_Your task_. From the data, copy out every line in which the word "acid" appears.
--- START ---
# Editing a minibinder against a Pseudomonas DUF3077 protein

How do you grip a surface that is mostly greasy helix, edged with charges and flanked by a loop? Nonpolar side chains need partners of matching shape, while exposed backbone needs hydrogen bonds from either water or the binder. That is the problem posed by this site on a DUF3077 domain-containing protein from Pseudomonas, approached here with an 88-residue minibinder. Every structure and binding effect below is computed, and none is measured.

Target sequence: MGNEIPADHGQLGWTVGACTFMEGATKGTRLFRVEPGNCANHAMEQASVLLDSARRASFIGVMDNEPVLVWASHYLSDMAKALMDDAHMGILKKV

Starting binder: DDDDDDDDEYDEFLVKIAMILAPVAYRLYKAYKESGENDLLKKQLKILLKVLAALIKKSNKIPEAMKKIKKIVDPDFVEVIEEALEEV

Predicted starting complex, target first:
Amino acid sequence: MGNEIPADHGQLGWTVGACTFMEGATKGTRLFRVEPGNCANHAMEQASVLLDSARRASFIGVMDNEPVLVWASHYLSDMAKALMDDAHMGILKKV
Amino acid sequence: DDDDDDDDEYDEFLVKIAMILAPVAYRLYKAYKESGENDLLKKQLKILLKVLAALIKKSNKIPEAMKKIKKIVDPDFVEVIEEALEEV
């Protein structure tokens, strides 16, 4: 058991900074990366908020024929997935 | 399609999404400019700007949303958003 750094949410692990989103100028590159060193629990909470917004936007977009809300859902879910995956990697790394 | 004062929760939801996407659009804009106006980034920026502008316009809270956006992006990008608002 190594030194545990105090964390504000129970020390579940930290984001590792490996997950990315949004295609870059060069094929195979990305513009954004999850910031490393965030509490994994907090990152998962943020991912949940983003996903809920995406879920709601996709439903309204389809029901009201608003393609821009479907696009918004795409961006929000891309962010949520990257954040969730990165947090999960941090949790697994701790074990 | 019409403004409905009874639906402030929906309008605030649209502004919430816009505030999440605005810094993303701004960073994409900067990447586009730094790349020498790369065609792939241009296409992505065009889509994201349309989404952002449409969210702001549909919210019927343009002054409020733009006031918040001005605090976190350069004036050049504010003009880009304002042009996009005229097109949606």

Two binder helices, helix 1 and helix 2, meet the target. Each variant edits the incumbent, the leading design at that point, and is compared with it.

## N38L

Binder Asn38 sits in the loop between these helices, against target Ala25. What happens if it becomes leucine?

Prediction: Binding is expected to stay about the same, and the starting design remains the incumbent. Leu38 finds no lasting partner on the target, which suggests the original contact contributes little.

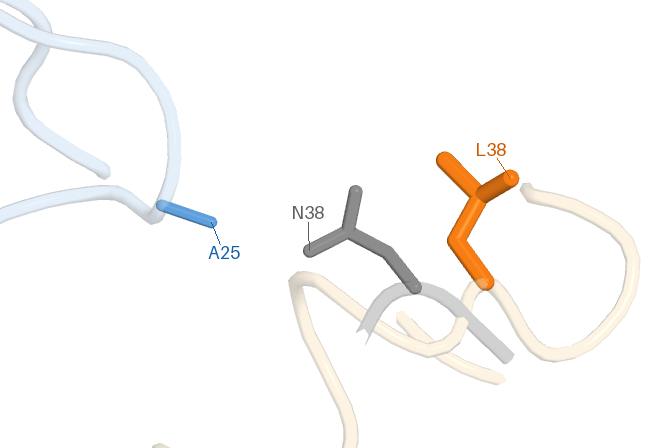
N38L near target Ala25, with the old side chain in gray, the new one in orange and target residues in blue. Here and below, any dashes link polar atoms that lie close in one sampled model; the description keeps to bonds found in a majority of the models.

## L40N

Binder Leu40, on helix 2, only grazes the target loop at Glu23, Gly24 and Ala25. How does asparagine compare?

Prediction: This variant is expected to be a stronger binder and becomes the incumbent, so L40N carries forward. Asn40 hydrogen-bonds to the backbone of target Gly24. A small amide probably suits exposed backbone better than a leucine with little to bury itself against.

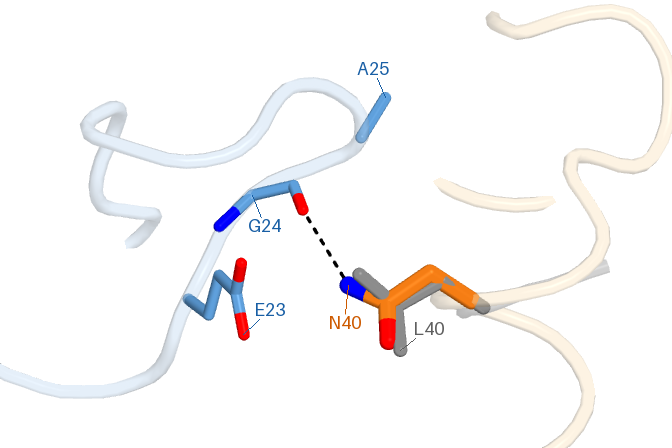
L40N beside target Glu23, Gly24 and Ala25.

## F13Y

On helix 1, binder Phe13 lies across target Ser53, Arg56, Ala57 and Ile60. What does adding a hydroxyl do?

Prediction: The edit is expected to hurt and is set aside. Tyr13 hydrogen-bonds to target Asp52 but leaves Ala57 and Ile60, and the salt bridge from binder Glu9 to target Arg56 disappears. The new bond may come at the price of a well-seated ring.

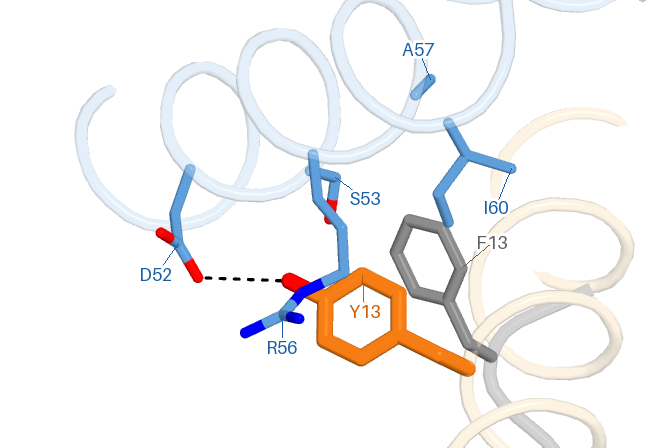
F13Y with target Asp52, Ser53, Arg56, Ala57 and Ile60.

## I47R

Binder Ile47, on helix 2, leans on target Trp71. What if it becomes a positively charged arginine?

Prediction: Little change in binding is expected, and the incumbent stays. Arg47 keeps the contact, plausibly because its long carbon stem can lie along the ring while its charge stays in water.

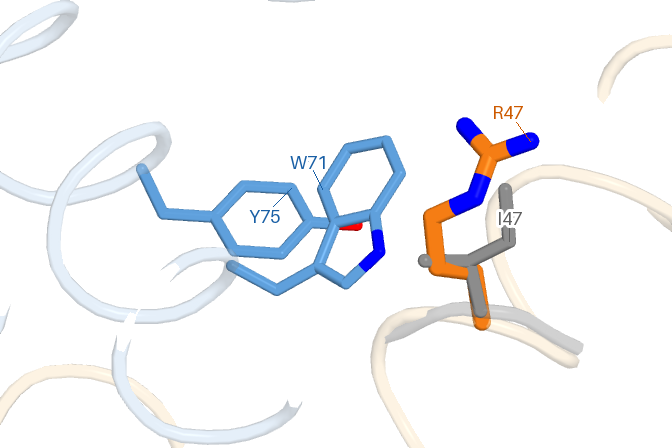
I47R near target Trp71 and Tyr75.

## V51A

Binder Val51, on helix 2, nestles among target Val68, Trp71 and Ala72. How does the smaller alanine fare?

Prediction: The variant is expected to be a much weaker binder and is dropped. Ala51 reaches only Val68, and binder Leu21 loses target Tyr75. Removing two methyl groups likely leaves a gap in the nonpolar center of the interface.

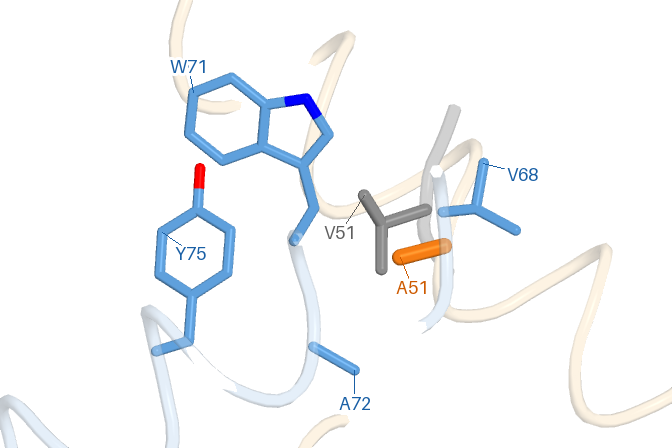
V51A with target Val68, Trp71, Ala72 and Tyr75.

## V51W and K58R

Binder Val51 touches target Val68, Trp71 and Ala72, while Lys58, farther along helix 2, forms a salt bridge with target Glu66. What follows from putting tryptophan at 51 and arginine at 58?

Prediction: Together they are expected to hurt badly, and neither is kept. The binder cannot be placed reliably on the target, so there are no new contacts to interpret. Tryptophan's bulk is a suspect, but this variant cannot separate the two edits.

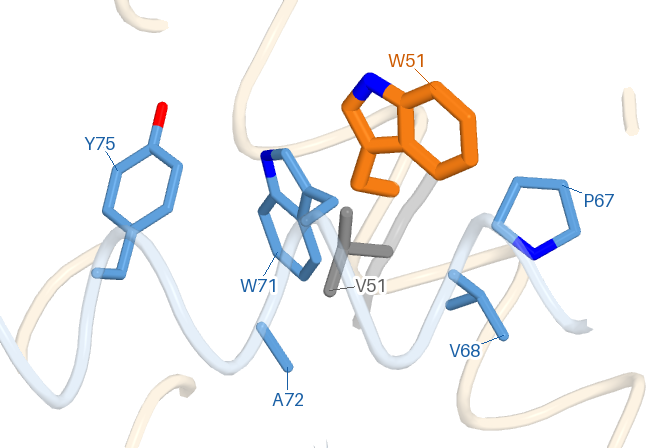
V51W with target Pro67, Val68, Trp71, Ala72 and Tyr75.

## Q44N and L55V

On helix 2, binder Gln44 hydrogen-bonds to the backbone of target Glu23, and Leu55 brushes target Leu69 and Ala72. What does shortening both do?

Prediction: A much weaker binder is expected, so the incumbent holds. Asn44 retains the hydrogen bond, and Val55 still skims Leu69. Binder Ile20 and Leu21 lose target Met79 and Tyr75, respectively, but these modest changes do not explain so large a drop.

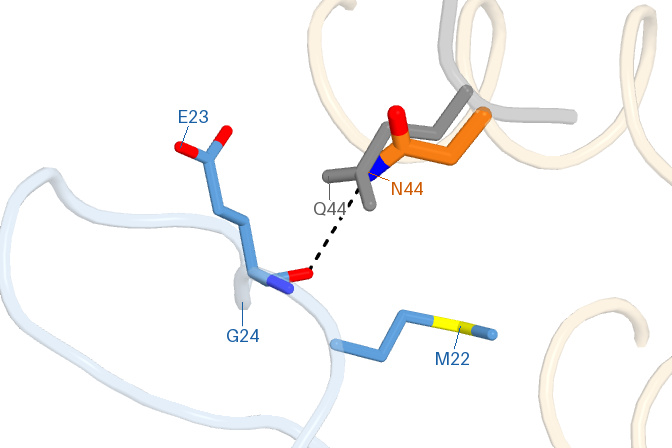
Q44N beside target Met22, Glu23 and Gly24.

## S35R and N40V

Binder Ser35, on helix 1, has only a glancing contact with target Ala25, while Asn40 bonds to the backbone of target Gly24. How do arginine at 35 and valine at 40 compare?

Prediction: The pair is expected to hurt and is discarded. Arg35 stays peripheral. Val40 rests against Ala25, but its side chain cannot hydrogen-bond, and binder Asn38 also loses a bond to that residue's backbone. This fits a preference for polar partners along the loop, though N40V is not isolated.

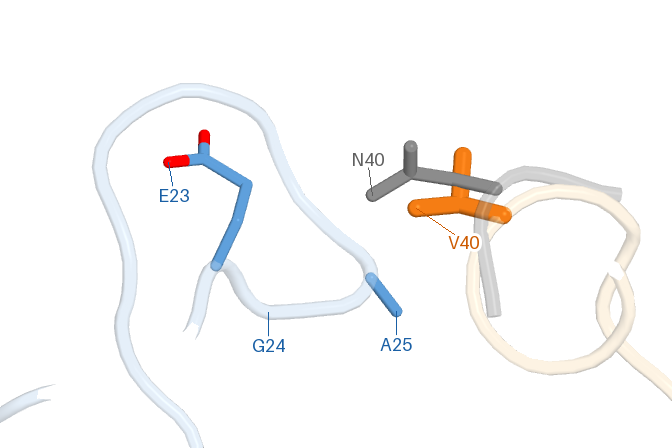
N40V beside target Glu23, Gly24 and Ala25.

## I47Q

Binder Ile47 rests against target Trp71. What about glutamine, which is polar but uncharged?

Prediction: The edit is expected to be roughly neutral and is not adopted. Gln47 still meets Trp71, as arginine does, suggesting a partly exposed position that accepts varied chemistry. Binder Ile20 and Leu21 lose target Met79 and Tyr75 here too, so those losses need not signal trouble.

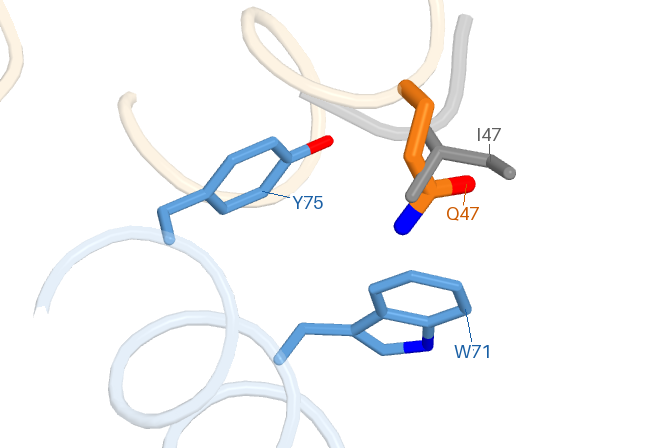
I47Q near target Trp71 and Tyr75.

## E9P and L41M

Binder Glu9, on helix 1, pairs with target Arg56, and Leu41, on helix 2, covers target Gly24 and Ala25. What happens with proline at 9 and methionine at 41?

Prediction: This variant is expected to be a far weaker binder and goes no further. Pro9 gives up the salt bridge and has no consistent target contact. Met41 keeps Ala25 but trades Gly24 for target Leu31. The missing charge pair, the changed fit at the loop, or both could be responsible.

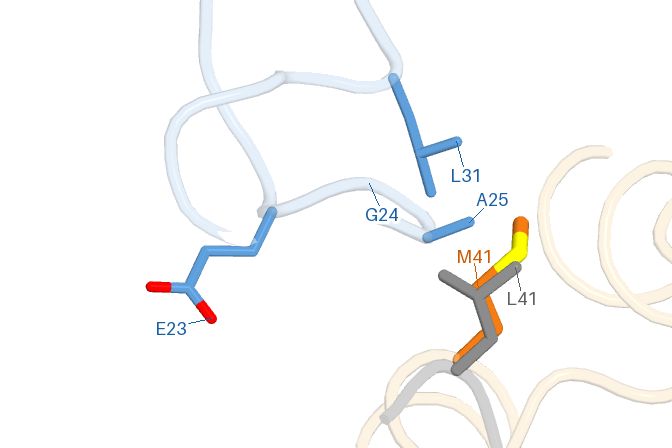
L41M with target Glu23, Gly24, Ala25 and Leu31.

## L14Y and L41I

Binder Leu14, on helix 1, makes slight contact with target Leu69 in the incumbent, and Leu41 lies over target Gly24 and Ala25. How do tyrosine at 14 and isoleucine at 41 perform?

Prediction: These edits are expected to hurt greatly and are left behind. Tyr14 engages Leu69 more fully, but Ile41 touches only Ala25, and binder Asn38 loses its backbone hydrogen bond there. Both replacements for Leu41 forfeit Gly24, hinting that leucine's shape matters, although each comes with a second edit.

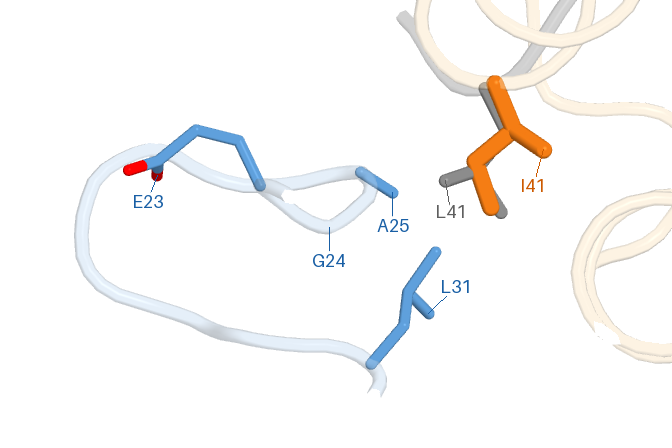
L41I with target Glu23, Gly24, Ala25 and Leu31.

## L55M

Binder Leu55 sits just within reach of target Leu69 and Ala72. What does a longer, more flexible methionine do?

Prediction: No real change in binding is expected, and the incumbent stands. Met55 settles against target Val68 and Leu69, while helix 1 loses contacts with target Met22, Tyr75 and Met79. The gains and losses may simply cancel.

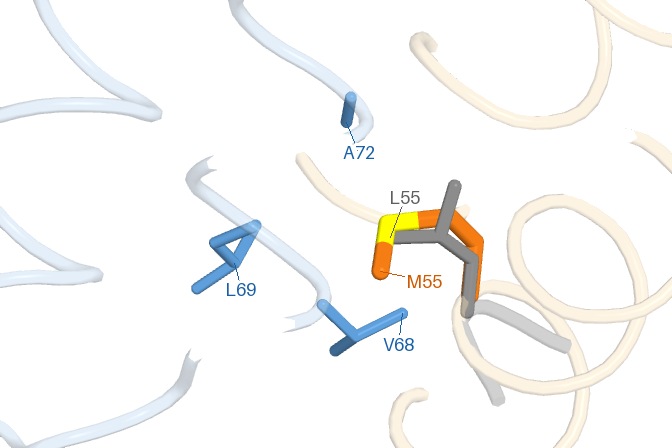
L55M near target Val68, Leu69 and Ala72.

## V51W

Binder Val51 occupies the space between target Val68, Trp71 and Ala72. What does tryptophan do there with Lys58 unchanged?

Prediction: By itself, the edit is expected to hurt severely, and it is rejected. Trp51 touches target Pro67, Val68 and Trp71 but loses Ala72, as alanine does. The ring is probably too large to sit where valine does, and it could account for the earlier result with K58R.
--- END ---
_Response to the task_.
Amino acid sequence: MGNEIPADHGQLGWTVGACTFMEGATKGTRLFRVEPGNCANHAMEQASVLLDSARRASFIGVMDNEPVLVWASHYLSDMAKALMDDAHMGILKKV
Amino acid sequence: DDDDDDDDEYDEFLVKIAMILAPVAYRLYKAYKESGENDLLKKQLKILLKVLAALIKKSNKIPEAMKKIKKIVDPDFVEVIEEALEEV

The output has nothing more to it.